**About this task**
Scan the listing below for "kinase", then report every line that has it.

**Input for this task**
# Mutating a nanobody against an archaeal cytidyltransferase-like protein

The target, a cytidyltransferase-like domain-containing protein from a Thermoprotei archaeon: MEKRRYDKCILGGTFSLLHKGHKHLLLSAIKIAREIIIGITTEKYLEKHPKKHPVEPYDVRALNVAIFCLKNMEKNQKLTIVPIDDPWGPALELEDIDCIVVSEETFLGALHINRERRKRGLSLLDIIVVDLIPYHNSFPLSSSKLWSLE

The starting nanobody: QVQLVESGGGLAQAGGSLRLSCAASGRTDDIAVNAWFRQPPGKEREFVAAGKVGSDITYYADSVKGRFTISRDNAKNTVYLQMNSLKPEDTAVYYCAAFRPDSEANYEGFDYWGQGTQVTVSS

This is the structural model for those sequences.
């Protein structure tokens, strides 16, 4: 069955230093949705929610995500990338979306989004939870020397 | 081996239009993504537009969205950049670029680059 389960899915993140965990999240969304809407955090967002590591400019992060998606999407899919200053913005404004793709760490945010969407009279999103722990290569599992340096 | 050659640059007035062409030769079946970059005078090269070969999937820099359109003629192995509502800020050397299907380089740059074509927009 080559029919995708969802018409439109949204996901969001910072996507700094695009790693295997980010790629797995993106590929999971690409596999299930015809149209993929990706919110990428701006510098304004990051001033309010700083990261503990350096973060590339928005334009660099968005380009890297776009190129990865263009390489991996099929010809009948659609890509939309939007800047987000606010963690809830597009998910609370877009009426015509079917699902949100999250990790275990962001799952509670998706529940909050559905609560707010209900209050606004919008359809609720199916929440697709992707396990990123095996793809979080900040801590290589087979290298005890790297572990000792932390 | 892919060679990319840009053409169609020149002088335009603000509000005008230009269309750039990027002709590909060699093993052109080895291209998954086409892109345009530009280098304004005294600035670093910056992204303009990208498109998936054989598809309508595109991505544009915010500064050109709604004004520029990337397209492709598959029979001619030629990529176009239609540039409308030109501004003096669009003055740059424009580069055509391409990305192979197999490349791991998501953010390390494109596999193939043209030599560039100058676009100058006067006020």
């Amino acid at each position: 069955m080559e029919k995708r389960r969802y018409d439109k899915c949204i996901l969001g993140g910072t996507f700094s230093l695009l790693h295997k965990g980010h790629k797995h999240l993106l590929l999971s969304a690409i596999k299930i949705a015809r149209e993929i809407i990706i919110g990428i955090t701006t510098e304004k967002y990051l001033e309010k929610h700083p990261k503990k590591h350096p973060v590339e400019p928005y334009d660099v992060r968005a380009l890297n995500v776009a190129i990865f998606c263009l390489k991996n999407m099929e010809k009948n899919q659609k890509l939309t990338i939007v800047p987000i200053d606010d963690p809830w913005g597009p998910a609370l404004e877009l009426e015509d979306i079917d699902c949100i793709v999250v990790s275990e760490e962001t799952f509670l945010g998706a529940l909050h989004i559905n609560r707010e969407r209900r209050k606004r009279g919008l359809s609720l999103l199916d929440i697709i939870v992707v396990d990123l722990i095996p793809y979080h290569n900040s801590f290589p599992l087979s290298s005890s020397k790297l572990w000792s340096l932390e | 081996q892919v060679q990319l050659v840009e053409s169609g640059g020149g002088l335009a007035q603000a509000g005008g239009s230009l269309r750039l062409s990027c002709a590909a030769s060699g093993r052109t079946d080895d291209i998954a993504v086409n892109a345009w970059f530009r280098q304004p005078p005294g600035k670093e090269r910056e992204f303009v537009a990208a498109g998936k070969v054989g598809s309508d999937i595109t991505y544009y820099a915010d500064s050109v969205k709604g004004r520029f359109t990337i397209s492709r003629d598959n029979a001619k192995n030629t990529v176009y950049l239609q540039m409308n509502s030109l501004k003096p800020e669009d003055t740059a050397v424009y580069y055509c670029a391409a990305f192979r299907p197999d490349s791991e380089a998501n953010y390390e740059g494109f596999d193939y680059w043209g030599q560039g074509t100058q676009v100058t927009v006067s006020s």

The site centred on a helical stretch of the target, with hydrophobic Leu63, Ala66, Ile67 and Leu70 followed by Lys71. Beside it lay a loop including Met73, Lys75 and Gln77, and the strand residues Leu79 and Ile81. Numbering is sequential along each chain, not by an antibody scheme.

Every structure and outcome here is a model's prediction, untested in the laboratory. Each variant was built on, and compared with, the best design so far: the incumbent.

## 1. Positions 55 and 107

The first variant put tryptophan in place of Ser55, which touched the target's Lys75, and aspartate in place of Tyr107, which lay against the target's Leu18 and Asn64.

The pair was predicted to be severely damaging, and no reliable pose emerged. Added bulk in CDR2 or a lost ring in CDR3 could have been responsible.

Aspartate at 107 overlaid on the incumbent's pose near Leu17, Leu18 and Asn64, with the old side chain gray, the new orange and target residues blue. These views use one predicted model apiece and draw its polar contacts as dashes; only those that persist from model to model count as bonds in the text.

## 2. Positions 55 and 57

* * *

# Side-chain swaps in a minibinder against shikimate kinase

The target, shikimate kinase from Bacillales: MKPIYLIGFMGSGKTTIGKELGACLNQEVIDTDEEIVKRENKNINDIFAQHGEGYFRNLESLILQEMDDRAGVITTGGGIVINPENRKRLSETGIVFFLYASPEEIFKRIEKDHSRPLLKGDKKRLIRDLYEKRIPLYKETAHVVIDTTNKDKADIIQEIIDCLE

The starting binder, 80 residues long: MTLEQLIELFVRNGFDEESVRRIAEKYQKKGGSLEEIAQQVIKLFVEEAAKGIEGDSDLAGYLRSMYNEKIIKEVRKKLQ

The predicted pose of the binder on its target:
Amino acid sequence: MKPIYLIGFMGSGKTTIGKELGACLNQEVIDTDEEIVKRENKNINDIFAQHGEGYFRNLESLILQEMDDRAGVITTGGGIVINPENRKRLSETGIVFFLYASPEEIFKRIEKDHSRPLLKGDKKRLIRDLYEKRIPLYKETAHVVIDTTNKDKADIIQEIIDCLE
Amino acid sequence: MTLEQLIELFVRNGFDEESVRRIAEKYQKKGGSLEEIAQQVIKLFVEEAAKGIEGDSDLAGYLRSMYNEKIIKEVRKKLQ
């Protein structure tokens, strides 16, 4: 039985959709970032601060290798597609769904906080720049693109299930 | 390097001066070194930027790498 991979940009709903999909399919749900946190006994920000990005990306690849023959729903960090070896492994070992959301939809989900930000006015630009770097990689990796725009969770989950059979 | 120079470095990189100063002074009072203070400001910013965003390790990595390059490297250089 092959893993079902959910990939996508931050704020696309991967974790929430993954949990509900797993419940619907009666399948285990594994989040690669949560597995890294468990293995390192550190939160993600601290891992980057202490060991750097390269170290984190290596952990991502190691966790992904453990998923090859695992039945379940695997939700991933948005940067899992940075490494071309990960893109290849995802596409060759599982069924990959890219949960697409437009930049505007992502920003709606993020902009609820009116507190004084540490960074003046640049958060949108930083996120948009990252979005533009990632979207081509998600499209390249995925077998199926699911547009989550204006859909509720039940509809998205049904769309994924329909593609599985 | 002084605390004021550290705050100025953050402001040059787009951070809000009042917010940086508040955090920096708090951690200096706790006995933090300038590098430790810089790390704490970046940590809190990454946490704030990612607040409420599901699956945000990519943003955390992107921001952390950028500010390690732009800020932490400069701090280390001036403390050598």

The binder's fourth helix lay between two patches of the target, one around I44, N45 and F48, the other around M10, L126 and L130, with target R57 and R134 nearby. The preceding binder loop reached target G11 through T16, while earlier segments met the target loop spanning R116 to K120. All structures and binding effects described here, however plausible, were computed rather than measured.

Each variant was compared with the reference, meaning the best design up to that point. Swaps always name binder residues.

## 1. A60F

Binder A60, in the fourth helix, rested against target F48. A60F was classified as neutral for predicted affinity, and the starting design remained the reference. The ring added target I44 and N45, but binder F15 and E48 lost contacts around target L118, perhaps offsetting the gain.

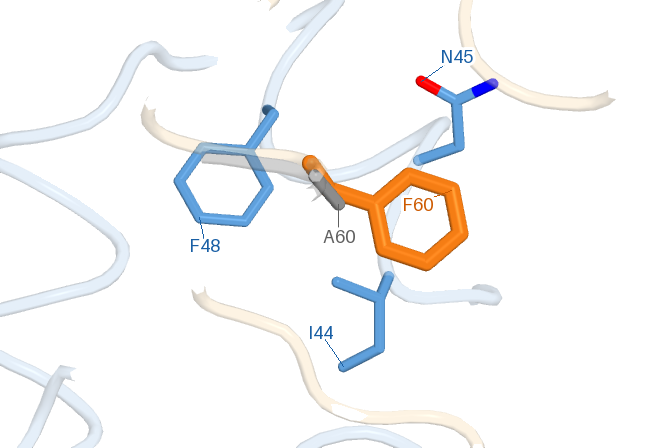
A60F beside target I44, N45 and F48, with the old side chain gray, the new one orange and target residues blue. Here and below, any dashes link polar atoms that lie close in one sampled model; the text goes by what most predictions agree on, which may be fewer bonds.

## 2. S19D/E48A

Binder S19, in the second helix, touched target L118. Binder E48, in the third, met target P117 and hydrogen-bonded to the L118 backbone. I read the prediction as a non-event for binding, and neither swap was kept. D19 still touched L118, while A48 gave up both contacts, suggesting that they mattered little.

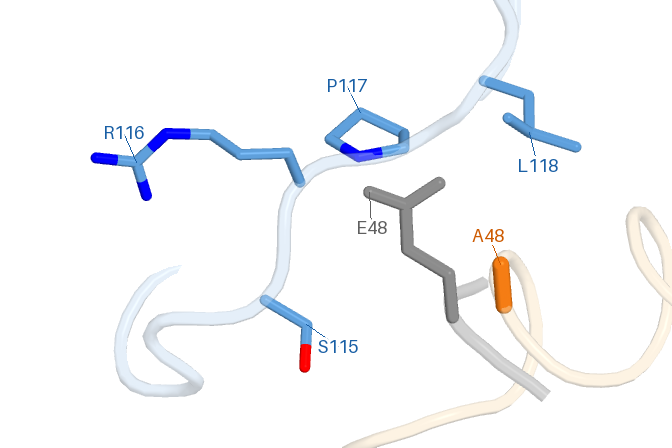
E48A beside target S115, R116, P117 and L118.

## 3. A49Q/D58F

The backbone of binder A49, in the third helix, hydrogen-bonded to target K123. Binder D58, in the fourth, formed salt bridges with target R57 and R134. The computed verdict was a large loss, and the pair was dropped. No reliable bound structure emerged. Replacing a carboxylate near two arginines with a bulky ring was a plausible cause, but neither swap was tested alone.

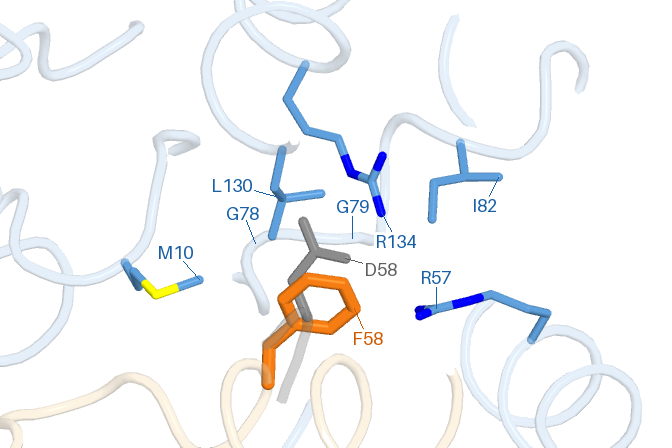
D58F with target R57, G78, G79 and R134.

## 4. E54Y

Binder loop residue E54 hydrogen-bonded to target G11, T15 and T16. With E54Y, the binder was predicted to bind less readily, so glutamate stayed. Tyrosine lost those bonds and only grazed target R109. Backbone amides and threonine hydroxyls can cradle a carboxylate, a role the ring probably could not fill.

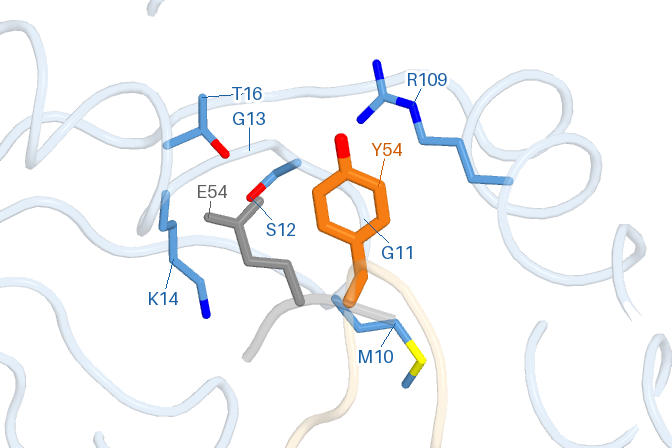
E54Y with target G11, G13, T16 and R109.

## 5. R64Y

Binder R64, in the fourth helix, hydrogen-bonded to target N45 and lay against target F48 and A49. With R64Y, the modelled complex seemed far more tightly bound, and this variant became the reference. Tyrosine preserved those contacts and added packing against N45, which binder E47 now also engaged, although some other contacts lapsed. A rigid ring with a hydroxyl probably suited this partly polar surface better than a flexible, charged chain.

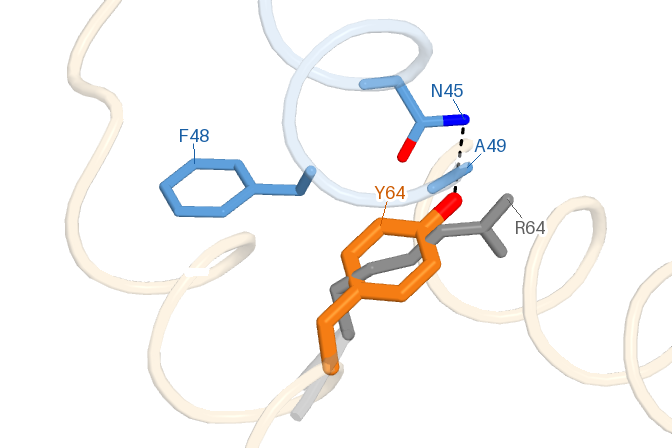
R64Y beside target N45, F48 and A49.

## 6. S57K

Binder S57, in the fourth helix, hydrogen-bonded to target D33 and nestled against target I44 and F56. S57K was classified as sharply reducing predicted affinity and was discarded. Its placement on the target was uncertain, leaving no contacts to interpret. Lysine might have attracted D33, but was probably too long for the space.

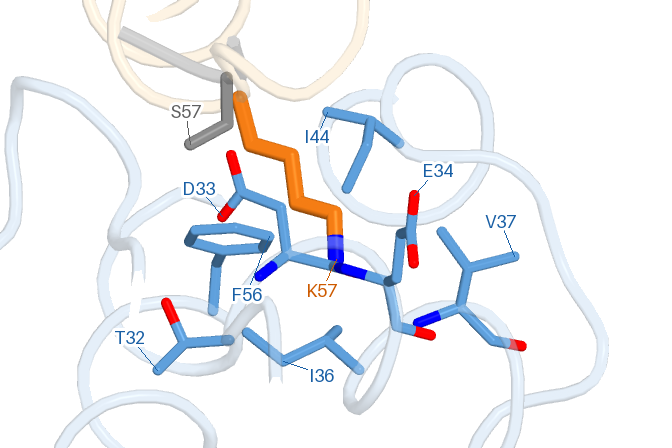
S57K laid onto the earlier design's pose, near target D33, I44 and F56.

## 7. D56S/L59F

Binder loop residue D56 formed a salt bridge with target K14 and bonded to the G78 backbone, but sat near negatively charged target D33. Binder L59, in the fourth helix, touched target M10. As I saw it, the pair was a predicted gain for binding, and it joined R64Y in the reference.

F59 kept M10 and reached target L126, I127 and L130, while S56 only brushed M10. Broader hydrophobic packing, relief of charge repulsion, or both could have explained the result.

**Result for this exercise**
# Side-chain swaps in a minibinder against shikimate kinase
The target, shikimate kinase from Bacillales: MKPIYLIGFMGSGKTTIGKELGACLNQEVIDTDEEIVKRENKNINDIFAQHGEGYFRNLESLILQEMDDRAGVITTGGGIVINPENRKRLSETGIVFFLYASPEEIFKRIEKDHSRPLLKGDKKRLIRDLYEKRIPLYKETAHVVIDTTNKDKADIIQEIIDCLE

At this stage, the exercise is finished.